森羅王見狀道:“大尊主,小臣甘願受罰,以正軍令。不過在此之前,小臣必須向大尊主進獻兩句忠言:太白金星之言不可全信,大尊主還需做好兩手準備,千萬不可全都指望他。大尊主試想一想,十日之約如今已過去五日,那太白金星為何還未將那一千九百九十八名巫族處女送還,可見他太白金星並沒有多少誠意。”

“嗯,本尊主也正為此事鬱悶。”後羿悶悶不悅道,“但如果本尊主能夠與嫦娥團圓,這一千九百九十八名巫族處女不送還也罷,本尊主能夠與嫦娥團圓就再不需要祭煉什麽彤弓素矰了。”

“大尊主,千萬不可這麽想啊!”森羅王急道,“大尊主應該沒有忘記當日與方慶隱的六日之約吧?他們在背地裏偷偷謀劃,我們卻在這裏傻傻地等,等發現不妙時一切卻都已經晚了。”

“正是,大尊主,我們不可隻在此處傻傻地等啊。”費天君附和。

“不在此處等,那又能如何?!”後羿對五日過去巫族處女依舊沒有送還早已心生不滿,口頭否定森羅王的說法隻是免得自己尷尬而已。

“大尊主:小臣明白大尊主的心思,十日之內不動刀兵乃是向太白金星顯示自己的誠信,但僅僅顯示自己的誠信遠遠不夠,否者為何五日之內毫無一點動靜?我們必須有所施壓,所謂‘欲借一萬,須求十萬;欲借十萬,須求百萬。’”

“此話何意?!”

“就是說:一個人若想借一萬錢,那麽他必須事先求借十萬錢;若想借十萬錢,那麽他必須事先求借百萬錢,因為隻有施以大壓力,才能取得小目標。如果借一萬錢而隻求一萬錢,那麽別人斷然不會借出一萬錢,或怕隻借出一千錢也說不定。”

“嗯,你說的有點道理,但與此事又有何幹係?”

“有幹係有幹係……大尊主與嫦娥仙子團圓就譬如借這一萬錢,若想借得這一萬錢,必須求借十萬錢,正是以求借十萬錢的大壓力,才能達到借取一萬錢的小目標。”

“什麽一萬錢十萬錢的?本尊主聽不懂,你最好說簡單明白點。
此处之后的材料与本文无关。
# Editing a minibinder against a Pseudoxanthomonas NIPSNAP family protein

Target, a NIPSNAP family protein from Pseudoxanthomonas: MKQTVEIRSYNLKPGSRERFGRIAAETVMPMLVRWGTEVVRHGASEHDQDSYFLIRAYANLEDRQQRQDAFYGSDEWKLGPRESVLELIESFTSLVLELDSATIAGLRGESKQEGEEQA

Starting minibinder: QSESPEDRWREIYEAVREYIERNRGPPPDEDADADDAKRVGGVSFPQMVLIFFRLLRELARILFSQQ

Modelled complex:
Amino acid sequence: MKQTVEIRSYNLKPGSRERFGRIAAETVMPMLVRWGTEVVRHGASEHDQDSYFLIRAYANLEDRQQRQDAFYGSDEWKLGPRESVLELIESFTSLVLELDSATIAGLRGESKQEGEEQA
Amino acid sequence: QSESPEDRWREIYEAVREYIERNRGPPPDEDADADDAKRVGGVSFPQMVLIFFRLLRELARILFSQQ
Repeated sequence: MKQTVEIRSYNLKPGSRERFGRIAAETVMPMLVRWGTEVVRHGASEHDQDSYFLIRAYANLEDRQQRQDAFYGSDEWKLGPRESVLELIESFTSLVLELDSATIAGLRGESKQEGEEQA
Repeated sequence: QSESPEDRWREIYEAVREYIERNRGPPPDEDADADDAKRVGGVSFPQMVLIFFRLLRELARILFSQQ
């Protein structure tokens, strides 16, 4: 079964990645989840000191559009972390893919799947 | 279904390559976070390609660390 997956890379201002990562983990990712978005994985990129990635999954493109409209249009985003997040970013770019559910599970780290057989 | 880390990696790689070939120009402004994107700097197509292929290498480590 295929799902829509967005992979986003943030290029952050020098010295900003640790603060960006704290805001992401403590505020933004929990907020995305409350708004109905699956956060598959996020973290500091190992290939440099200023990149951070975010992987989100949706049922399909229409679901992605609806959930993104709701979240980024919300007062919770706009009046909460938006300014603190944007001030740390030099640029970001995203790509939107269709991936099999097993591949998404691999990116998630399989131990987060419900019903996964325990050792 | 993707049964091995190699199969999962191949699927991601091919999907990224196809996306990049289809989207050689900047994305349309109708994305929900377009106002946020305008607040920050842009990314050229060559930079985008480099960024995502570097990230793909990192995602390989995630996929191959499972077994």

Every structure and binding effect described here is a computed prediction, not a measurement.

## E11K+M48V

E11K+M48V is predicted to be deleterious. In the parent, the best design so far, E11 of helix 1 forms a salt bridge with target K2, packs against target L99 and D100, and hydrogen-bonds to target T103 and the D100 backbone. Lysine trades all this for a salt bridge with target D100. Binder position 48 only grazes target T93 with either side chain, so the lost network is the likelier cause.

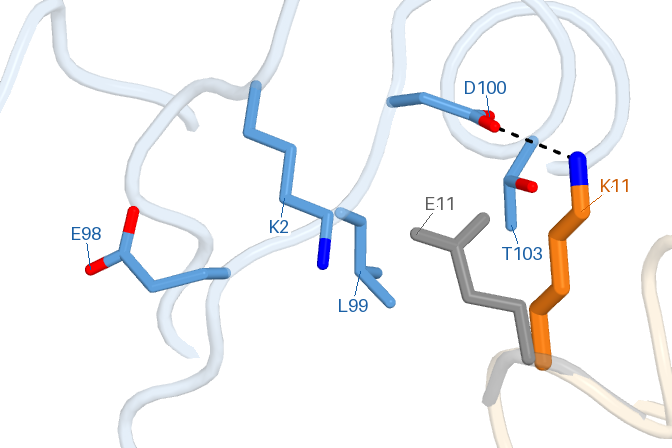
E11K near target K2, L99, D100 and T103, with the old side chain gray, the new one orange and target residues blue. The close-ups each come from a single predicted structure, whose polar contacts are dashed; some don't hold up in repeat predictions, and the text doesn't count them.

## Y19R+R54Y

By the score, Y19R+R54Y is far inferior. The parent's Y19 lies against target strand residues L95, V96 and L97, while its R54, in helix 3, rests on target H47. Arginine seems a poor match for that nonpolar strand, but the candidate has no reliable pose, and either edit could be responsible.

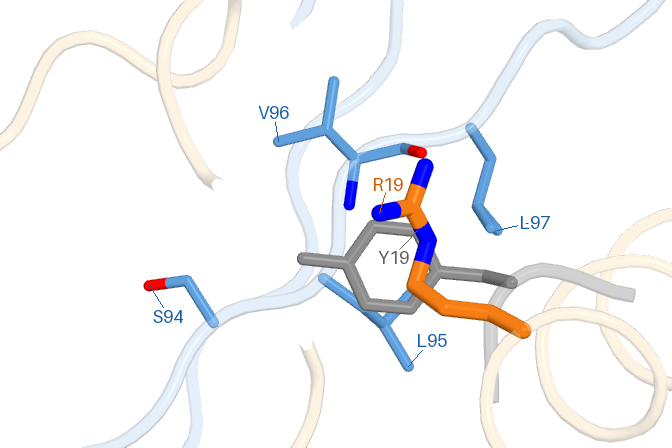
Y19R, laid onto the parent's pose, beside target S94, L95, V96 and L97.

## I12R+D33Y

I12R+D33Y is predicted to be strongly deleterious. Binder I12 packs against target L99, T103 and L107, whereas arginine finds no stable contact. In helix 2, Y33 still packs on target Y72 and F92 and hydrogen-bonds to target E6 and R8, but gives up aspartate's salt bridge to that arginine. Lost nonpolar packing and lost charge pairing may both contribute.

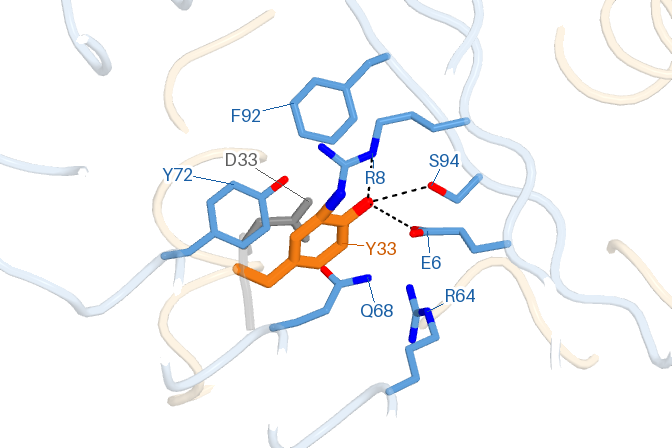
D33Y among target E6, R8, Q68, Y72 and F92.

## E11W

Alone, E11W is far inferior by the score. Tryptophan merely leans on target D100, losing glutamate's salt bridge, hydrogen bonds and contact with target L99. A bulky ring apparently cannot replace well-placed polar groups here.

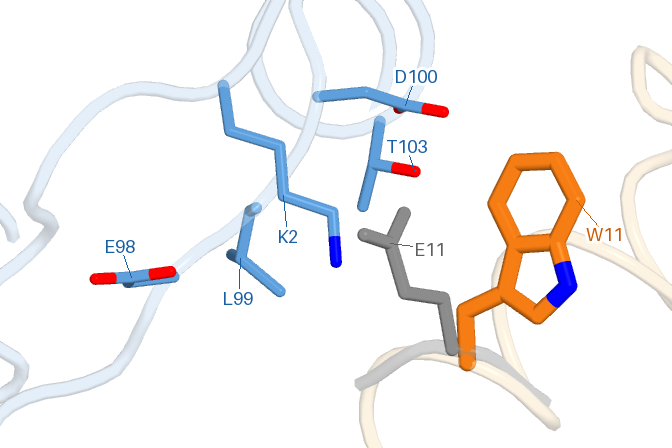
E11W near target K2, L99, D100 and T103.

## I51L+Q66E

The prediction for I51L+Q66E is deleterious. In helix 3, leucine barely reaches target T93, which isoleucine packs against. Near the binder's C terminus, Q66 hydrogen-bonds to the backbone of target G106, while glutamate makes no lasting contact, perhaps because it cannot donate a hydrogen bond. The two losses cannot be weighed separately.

”

“簡單明白點說,就是要給太白金星施加大壓力,以求盡快求得大尊主和嫦娥仙子團圓,而不是如此一而再,再而三的拖延時日,拖延一久,必生變局!”

“嗯,很有道理,那本尊主如何能給太白金星施加大壓力?”

“現在山海鴻圖已破,方慶隱逃之夭夭,大尊主正可再次發兵崇崤關,這就是給太白金星施加的大壓力。”

“不可不可……如此本尊主豈不失信於太白金星。”

“誒……大尊主錯也,發兵歸發兵,攻城不攻城又是另外一回事,隻要將大軍往崇崤關下一擺,便會形成威懾,從而給太白金星造成壓力,倘若他膽敢再拖延時日,便進攻崇崤關!” 森羅王七繞八繞終於繞回自己的企圖。

“正是正是……我軍不須進攻崇崤關,隻須擺在崇崤關下形成威懾即可,這無形之中便會給他太白金星造成壓力,量他太白金星再也不敢拖延時日了。”費天君略知森羅王的計謀。

“嗯,這倒不失為一條好計,這都過去五日了仍然不見太白金星的一點消息,是應該給他施施壓力,否者還不知道他要拖延到什麽時候才來回稟消息。”

後羿被二人說動了心,果然兩手準備比較妥當,遂拿眼覷覷一語不發的夜離道,“夜離老弟,你以為此計如何?”

“請大尊主自行斟酌,寡人並不想再參與此事了。”夜離突然起身離座,施禮道,“山海鴻圖一破,寡人就要去了,此來正是準備向大尊主辭行的。”

“嗯?夜離老弟,你這是……難道是怕本尊主治你違抗軍令之罪?那本尊主就收回適才所說的話,正如費天君所說,你和森羅王破了山海鴻圖畢竟也是大功一件,違抗軍令之事,本尊主一概赦免,不再問罪。”

夜離幹笑兩聲道:“大尊主,問不問罪,寡人並未放在心上,倒是大尊主對嫦娥仙子的一片癡情、叫寡人時時記在心中,自愧不如,

所以早就想攜帶熙兒的靈棺離去,隻是與森羅王有約在先,一時難以離去,如今山海鴻圖已破,寡人已經兌現諾言,也到了該離去的時候了。”